I listened to this Depeche Mode song today and fuck is it depressing. Thanks a lot, Martin Gore. Thanks a lot. You have pretty hair, by the way.

This song took me back to 1985. It had come out the year before, but I played the tape endlessly on my Walkman.

’85 was the year of my ridiculously enormous crush on Geoff Brown. He was all I could think about night and day. I dedicated a whole journal to one afternoon he and I spent together while we both waited for our parents to pick us up after school.

It was doomed from the start.

He was in the 8th grade, I was in the 5th. He had dreamy brownish/blondish hair, while I was sporting a graduated bowl cut, my thick black hair hanging in my face. He never looked my way, spoke to me, or even knew who the fuck I was. I knew everything about him: his friends, where he lived, how he did in school.

Shit. I was a stalker in the making.

You know how that saying goes – she’s out of your league? I was never THAT girl. I was the wallflower that sat on the curb during recess, reading a book and proud to be part of the AV Club. Unfortunately, pimples were also invading my face, I was plagued with terrible bouts of hives all over my body and I was shy as fuck – a winning combination right there.

But for one glorious afternoon, Geoff Brown acknowledged ME and it felt like we were the only two people on Earth.

We talked about movies and music. He laughed when I said I didn’t like Madonna and preferred the musical stylings of Erasure and Yaz. While we spoke, I envisioned we were in a John Hughes movie and Geoff was finally falling in love with me while Corey Hart’s Never Surrender played in the background, which is really stupid because that song had nothing to do with that scene, but whatever. My developing 5th grade mind could only take me so far.

My reverie lost traction when his mom pulled-up. He hopped in the car and said see ya and drove down the winding road. That was the first and last time he spoke to me. I’d see him in the school sometimes and smile at him, but he would stare blankly and then look away. Didn’t he remember OUR afternoon and how we laughed and how he was falling in love with me?!

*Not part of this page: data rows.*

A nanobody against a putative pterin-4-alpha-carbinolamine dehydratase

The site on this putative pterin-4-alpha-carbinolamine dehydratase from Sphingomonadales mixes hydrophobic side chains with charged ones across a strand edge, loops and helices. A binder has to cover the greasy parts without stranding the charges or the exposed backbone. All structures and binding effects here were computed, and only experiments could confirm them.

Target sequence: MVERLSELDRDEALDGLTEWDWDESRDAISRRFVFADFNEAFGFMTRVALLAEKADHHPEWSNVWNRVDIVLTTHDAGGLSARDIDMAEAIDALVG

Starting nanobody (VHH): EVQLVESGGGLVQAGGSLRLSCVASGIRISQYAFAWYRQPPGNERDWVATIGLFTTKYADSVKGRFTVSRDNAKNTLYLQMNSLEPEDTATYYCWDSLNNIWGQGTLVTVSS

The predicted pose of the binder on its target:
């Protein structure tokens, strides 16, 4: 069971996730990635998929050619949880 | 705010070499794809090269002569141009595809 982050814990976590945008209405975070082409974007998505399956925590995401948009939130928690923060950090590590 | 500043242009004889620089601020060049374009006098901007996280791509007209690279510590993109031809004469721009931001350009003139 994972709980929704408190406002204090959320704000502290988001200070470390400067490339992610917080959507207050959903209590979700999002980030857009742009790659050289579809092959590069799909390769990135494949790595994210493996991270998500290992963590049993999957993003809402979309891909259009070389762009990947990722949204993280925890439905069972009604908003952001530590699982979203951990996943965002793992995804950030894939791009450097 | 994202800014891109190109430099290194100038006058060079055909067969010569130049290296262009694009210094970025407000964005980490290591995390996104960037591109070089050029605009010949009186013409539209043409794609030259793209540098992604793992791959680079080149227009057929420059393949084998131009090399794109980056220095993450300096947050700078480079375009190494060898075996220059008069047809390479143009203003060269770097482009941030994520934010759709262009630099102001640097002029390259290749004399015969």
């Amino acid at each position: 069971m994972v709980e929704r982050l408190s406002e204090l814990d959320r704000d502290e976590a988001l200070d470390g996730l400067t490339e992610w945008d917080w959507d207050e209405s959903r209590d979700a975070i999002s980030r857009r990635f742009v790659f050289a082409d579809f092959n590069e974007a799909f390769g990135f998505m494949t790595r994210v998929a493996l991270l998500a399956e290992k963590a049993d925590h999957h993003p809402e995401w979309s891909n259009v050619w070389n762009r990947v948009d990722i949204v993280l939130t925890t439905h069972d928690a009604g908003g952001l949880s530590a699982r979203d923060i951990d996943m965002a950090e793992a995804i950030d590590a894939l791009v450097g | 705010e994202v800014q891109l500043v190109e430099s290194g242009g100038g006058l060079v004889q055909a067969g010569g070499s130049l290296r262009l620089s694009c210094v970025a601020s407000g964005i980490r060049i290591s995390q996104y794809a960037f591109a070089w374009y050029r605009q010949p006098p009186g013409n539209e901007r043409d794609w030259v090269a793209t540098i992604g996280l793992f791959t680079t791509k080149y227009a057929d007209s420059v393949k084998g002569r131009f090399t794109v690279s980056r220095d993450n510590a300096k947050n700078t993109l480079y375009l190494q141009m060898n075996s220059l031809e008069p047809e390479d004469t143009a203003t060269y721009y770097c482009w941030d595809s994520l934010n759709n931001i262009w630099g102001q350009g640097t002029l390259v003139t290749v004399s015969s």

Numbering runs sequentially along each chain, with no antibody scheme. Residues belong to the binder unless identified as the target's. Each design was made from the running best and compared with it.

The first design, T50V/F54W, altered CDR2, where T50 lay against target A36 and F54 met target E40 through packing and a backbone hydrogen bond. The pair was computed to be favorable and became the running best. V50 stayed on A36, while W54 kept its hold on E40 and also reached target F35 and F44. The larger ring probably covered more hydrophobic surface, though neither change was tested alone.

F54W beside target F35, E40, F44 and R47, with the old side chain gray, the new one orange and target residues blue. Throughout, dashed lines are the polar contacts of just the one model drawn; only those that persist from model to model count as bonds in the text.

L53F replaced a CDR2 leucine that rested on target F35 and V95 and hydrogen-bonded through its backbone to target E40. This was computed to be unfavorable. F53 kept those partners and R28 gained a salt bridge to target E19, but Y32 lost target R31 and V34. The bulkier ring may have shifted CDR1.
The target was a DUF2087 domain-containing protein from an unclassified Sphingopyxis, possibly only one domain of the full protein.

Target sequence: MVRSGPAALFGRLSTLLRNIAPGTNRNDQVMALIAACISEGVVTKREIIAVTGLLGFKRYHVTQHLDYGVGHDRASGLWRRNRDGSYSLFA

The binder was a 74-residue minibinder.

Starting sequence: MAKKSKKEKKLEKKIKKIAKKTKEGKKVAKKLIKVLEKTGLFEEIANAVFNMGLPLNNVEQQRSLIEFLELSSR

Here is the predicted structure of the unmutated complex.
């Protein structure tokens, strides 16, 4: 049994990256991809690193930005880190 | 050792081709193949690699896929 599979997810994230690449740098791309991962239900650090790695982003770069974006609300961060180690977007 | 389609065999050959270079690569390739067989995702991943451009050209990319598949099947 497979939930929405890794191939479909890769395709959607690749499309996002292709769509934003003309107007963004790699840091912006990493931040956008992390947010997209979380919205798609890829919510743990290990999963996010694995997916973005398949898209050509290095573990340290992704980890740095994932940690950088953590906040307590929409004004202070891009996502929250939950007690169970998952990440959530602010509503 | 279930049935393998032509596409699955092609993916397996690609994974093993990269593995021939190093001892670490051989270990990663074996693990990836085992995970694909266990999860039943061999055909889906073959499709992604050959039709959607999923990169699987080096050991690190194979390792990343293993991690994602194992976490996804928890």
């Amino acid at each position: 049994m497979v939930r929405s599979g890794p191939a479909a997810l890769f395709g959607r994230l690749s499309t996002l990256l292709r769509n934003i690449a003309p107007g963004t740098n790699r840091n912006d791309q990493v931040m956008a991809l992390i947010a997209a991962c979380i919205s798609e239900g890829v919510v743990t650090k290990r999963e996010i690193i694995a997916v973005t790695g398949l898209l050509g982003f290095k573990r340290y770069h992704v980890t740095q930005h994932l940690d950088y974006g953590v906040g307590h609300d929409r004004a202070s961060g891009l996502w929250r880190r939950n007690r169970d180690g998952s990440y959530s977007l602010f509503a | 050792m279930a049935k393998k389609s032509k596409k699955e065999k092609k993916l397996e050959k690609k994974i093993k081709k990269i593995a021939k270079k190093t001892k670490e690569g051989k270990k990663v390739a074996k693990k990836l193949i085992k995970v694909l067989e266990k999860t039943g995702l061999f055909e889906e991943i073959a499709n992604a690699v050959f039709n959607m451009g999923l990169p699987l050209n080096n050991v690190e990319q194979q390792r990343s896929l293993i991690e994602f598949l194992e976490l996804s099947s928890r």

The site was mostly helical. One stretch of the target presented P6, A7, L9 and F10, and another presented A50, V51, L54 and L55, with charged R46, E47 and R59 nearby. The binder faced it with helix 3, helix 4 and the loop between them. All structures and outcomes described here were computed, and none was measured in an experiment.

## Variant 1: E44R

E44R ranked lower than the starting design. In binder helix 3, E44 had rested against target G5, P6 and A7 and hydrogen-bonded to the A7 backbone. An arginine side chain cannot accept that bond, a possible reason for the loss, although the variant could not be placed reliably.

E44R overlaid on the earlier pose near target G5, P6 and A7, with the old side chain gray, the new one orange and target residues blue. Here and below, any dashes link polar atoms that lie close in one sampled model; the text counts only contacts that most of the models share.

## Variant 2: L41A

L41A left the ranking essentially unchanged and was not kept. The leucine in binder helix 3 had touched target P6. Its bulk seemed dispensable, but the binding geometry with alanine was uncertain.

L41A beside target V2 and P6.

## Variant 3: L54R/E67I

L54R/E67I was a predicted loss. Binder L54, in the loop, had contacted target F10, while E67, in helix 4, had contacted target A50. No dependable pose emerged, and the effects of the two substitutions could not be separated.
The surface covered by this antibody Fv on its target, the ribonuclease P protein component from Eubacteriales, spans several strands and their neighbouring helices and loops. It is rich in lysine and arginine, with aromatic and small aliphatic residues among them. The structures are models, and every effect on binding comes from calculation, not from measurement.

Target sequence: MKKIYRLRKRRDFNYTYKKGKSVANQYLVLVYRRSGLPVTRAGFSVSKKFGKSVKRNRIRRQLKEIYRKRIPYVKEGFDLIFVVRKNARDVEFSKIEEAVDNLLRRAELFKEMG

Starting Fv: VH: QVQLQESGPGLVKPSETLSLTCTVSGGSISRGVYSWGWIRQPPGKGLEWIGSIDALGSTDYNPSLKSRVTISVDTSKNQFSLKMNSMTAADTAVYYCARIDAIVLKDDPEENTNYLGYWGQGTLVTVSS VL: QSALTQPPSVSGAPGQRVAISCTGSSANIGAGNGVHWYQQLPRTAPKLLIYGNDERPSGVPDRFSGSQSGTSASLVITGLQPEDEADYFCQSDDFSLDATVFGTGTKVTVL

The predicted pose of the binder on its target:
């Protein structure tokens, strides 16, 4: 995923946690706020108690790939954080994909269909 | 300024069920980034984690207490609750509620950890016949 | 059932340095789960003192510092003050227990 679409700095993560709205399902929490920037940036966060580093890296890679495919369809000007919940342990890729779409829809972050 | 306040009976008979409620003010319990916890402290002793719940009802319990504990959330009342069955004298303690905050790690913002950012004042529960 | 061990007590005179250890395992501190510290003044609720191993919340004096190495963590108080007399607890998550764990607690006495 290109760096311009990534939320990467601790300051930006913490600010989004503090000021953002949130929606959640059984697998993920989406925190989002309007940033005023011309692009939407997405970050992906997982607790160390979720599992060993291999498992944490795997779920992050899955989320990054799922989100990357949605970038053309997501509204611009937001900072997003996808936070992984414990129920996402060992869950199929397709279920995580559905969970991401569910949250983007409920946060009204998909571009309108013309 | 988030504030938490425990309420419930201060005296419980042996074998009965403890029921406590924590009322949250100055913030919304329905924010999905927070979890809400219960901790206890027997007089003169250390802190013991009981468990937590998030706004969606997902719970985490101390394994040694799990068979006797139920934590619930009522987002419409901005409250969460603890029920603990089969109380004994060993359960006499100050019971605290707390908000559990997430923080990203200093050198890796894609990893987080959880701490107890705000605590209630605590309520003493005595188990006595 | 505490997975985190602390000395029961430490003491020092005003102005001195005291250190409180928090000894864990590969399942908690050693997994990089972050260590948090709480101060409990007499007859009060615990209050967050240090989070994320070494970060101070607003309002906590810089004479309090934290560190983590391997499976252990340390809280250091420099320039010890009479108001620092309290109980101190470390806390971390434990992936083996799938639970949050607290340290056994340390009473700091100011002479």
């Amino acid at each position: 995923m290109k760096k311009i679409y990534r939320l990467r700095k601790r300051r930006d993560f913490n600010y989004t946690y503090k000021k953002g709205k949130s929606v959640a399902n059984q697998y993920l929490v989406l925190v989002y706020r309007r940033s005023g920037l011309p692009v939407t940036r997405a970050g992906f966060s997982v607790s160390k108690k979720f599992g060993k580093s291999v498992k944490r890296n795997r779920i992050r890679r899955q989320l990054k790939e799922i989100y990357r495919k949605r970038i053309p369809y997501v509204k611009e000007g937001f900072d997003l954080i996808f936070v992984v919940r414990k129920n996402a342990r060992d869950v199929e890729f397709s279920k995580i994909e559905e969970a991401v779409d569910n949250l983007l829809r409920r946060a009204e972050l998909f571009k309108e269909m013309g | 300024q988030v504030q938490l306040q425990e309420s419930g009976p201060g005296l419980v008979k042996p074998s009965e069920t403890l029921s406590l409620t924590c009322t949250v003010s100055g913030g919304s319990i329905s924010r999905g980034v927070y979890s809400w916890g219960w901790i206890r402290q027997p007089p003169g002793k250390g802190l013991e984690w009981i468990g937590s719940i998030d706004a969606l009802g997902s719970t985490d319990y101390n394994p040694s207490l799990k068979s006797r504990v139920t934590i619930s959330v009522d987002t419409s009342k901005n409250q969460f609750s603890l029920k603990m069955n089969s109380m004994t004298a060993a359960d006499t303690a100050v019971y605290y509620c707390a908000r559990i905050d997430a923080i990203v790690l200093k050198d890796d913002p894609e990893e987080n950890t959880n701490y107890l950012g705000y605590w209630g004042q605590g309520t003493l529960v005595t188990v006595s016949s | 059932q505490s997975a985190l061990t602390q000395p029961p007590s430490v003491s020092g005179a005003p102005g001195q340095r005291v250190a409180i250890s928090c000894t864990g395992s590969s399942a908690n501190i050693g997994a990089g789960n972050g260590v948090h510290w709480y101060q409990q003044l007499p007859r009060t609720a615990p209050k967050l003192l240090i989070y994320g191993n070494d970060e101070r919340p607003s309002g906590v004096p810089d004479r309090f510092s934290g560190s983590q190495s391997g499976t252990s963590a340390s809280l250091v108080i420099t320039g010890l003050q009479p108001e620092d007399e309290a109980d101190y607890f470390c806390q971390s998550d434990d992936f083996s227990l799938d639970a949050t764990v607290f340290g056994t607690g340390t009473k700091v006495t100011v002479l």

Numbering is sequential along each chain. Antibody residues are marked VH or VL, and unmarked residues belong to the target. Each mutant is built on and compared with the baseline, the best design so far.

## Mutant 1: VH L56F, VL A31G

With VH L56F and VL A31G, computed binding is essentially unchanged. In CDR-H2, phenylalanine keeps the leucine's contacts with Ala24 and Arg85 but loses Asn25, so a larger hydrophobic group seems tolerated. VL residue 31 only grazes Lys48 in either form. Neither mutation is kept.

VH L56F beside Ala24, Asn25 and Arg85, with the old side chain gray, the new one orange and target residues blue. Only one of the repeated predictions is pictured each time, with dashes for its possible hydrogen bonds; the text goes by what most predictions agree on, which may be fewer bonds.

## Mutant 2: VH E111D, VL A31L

The realization that he would never notice me again was crippling. There were too many nights where I laid in bed crying. Wishing that one day, I would be swept away by Prince Charming. Wishing that one day was already here.

Is there a way to make sure my kids never have to experience heartbreak and rejection? Maybe I’ll inherit some superpower where I can absorb their emotional pain and launch it into the ether.

Until that time comes, I’ll have to run over anyone that breaks their hearts. With a tank.